[EXERCISE INPUTS]

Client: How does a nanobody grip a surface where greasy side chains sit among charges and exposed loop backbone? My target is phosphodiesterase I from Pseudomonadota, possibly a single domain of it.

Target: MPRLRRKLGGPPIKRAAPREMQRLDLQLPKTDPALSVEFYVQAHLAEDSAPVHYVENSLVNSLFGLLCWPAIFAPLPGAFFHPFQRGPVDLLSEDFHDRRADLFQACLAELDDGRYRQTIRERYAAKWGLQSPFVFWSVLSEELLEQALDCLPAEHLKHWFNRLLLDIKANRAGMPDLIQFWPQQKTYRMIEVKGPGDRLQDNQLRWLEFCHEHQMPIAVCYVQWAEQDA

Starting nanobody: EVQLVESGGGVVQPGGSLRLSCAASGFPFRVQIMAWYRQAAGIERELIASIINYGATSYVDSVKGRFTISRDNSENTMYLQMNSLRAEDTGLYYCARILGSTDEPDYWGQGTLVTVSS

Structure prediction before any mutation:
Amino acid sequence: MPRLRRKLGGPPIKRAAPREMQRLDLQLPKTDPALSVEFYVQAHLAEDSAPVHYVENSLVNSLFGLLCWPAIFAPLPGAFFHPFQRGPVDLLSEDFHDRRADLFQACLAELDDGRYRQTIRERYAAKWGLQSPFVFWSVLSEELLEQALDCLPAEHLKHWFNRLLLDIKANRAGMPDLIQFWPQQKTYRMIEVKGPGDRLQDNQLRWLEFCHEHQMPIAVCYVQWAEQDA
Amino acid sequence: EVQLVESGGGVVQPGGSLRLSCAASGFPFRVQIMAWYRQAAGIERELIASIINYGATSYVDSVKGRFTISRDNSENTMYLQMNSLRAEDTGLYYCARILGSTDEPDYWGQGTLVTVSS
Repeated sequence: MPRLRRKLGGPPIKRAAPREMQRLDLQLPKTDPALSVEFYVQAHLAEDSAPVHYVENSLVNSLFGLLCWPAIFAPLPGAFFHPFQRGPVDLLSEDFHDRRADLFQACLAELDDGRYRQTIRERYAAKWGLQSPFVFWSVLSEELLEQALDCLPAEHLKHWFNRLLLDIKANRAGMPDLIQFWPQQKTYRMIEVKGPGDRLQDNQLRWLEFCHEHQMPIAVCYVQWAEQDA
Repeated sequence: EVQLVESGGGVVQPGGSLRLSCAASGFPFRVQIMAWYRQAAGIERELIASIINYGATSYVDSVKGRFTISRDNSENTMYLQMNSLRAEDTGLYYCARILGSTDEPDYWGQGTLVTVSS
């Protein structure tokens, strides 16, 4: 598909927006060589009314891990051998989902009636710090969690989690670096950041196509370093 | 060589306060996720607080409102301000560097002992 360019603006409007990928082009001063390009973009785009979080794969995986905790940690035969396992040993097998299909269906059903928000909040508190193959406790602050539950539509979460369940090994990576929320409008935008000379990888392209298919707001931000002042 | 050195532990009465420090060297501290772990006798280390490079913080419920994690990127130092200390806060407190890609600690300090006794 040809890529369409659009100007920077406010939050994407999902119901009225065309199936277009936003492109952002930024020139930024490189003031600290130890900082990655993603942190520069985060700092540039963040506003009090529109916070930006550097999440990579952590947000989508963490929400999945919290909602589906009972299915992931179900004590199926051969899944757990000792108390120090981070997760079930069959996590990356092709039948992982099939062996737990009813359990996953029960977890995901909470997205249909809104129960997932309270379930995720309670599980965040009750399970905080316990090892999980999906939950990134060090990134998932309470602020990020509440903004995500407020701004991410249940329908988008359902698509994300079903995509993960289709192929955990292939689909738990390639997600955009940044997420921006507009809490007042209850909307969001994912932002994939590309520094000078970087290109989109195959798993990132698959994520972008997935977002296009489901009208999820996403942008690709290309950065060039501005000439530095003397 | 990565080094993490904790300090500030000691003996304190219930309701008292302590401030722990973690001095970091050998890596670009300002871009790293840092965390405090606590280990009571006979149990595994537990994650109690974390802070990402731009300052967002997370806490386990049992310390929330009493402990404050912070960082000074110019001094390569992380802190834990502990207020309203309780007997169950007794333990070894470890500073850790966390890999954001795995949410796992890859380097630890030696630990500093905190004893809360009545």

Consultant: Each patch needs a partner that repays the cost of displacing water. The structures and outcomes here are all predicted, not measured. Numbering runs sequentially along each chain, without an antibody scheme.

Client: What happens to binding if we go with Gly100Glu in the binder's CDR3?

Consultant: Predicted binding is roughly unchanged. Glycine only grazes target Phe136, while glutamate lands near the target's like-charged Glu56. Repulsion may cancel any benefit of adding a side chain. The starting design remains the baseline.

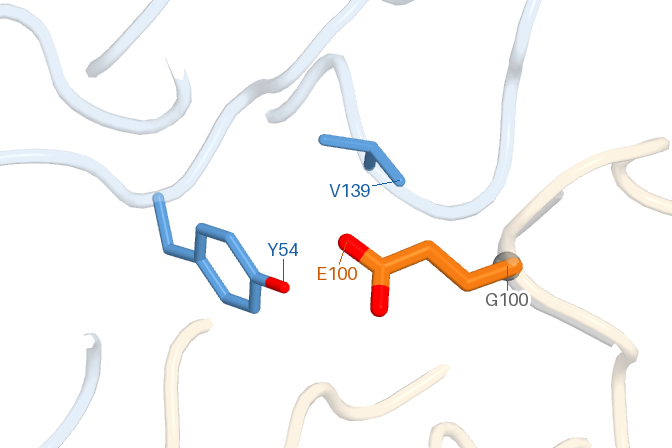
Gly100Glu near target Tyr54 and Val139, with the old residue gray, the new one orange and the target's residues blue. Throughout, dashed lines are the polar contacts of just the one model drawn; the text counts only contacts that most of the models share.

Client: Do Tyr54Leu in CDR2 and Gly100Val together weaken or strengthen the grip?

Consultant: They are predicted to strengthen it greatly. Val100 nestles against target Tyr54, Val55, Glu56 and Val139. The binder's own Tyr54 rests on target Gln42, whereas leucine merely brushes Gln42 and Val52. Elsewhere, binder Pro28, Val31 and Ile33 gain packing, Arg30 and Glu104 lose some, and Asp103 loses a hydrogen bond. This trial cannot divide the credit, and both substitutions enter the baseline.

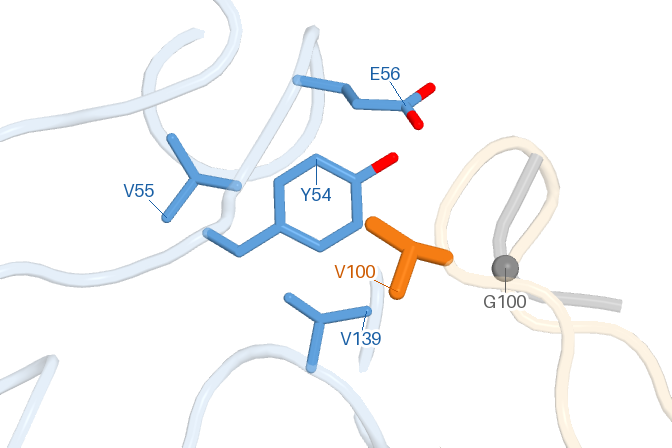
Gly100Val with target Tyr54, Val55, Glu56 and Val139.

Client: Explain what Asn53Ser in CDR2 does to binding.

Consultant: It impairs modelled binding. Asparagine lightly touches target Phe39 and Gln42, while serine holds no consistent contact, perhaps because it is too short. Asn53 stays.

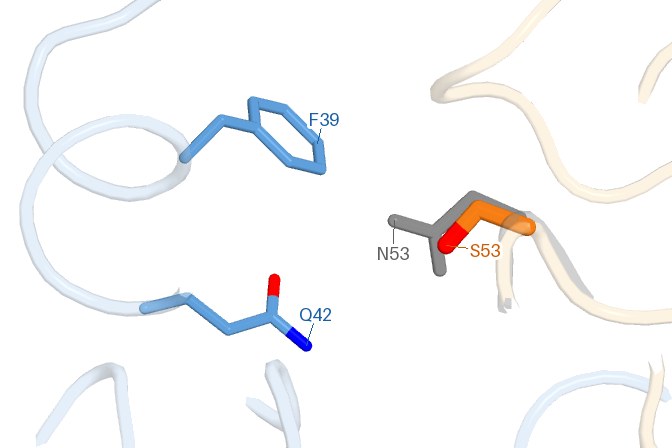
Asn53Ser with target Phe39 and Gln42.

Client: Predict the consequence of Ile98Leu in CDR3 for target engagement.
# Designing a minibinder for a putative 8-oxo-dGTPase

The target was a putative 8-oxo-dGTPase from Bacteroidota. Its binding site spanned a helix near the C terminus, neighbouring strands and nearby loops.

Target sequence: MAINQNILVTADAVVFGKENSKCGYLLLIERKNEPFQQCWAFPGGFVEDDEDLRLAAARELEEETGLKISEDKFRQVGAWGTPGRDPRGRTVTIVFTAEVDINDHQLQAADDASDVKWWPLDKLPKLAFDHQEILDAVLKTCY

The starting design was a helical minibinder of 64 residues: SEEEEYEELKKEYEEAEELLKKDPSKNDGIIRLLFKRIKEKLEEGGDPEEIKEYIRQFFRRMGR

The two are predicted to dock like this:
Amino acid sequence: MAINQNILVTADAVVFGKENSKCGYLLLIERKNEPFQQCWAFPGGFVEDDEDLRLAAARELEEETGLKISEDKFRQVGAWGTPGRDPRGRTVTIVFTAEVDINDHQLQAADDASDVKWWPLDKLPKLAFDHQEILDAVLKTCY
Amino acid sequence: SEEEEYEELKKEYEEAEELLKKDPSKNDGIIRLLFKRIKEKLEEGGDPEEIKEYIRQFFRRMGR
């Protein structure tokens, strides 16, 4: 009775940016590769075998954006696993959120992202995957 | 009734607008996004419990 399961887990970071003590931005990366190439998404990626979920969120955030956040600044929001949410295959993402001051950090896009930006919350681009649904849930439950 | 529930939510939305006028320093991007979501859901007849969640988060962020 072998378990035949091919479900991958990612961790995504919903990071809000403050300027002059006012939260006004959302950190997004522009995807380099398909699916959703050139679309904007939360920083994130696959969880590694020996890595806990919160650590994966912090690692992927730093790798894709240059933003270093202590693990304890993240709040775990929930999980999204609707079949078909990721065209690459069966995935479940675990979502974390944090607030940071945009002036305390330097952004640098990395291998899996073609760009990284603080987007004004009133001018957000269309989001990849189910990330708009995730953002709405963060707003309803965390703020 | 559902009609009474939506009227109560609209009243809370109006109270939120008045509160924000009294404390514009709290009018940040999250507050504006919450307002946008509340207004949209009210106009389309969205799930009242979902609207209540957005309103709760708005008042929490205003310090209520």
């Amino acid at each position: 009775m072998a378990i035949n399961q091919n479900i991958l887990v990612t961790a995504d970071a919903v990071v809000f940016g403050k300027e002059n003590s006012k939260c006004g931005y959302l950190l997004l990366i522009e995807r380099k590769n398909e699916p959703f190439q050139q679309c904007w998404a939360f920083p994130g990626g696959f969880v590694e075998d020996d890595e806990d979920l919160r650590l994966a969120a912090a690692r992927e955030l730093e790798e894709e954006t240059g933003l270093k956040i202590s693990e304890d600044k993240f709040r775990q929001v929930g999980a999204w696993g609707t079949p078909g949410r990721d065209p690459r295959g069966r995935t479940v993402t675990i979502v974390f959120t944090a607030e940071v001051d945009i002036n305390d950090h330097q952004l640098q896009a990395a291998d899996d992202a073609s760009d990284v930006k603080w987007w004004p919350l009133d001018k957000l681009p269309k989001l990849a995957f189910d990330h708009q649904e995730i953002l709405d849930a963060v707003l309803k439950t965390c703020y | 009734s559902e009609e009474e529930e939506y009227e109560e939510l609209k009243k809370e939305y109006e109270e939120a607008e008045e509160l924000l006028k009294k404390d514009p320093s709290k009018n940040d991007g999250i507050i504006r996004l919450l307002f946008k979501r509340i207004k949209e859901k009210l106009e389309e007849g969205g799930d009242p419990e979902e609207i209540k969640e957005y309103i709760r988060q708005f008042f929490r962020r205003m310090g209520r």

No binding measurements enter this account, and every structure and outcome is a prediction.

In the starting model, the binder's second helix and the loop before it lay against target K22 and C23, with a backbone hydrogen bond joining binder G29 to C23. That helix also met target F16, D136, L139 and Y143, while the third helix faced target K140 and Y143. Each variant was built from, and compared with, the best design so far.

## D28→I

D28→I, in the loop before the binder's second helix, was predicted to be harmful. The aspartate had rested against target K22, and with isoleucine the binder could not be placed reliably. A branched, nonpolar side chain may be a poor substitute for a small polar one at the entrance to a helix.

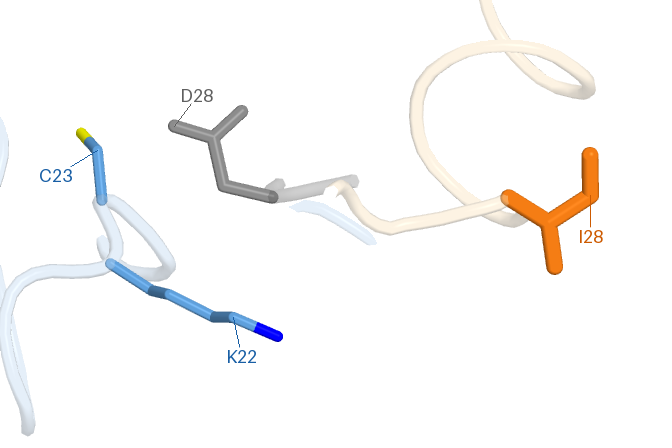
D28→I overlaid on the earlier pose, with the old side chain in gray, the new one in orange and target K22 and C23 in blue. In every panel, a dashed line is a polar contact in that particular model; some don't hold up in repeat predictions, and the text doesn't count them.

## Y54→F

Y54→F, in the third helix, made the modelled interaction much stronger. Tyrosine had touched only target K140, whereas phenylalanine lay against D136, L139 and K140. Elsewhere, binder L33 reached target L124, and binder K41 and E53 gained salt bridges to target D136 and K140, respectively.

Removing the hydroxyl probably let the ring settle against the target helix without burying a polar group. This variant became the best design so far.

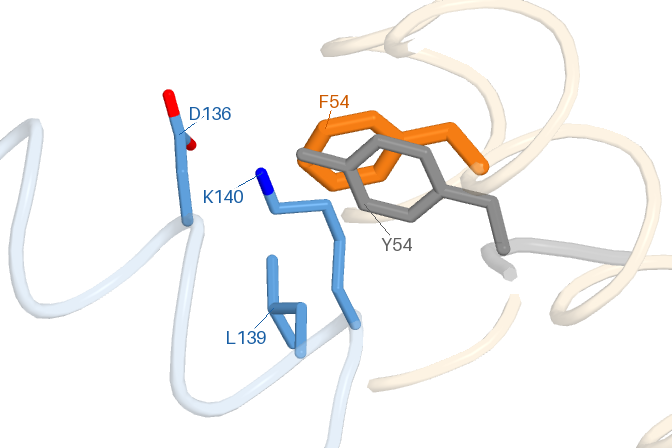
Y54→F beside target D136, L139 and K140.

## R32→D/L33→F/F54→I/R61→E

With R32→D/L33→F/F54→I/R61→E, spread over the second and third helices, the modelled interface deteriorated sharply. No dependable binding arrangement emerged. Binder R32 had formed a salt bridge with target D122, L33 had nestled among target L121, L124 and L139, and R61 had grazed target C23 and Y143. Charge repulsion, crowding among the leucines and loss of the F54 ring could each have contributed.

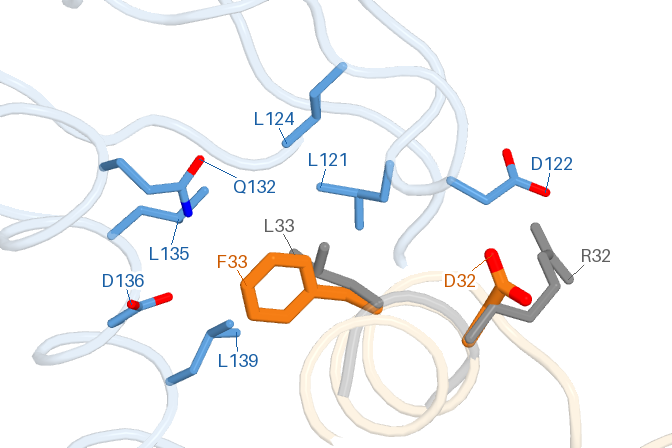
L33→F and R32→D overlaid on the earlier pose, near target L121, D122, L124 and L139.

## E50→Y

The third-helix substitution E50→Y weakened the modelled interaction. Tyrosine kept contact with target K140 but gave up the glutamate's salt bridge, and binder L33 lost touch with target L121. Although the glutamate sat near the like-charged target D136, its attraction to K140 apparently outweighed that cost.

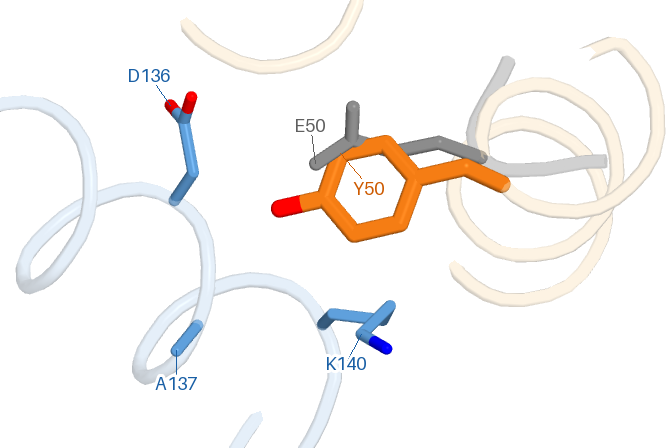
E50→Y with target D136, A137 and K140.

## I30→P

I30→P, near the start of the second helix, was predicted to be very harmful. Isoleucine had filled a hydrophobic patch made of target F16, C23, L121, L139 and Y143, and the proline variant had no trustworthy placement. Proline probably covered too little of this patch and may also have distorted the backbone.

[/EXERCISE INPUTS]

TASK OBJECTIVE: All lines of the records containing "strengthen" should be shown.

RESPONSE:
Client: Do Tyr54Leu in CDR2 and Gly100Val together weaken or strengthen the grip?
Consultant: They are predicted to strengthen it greatly. Val100 nestles against target Tyr54, Val55, Glu56 and Val139. The binder's own Tyr54 rests on target Gln42, whereas leucine merely brushes Gln42 and Val52. Elsewhere, binder Pro28, Val31 and Ile33 gain packing, Arg30 and Glu104 lose some, and Asp103 loses a hydrogen bond. This trial cannot divide the credit, and both substitutions enter the baseline.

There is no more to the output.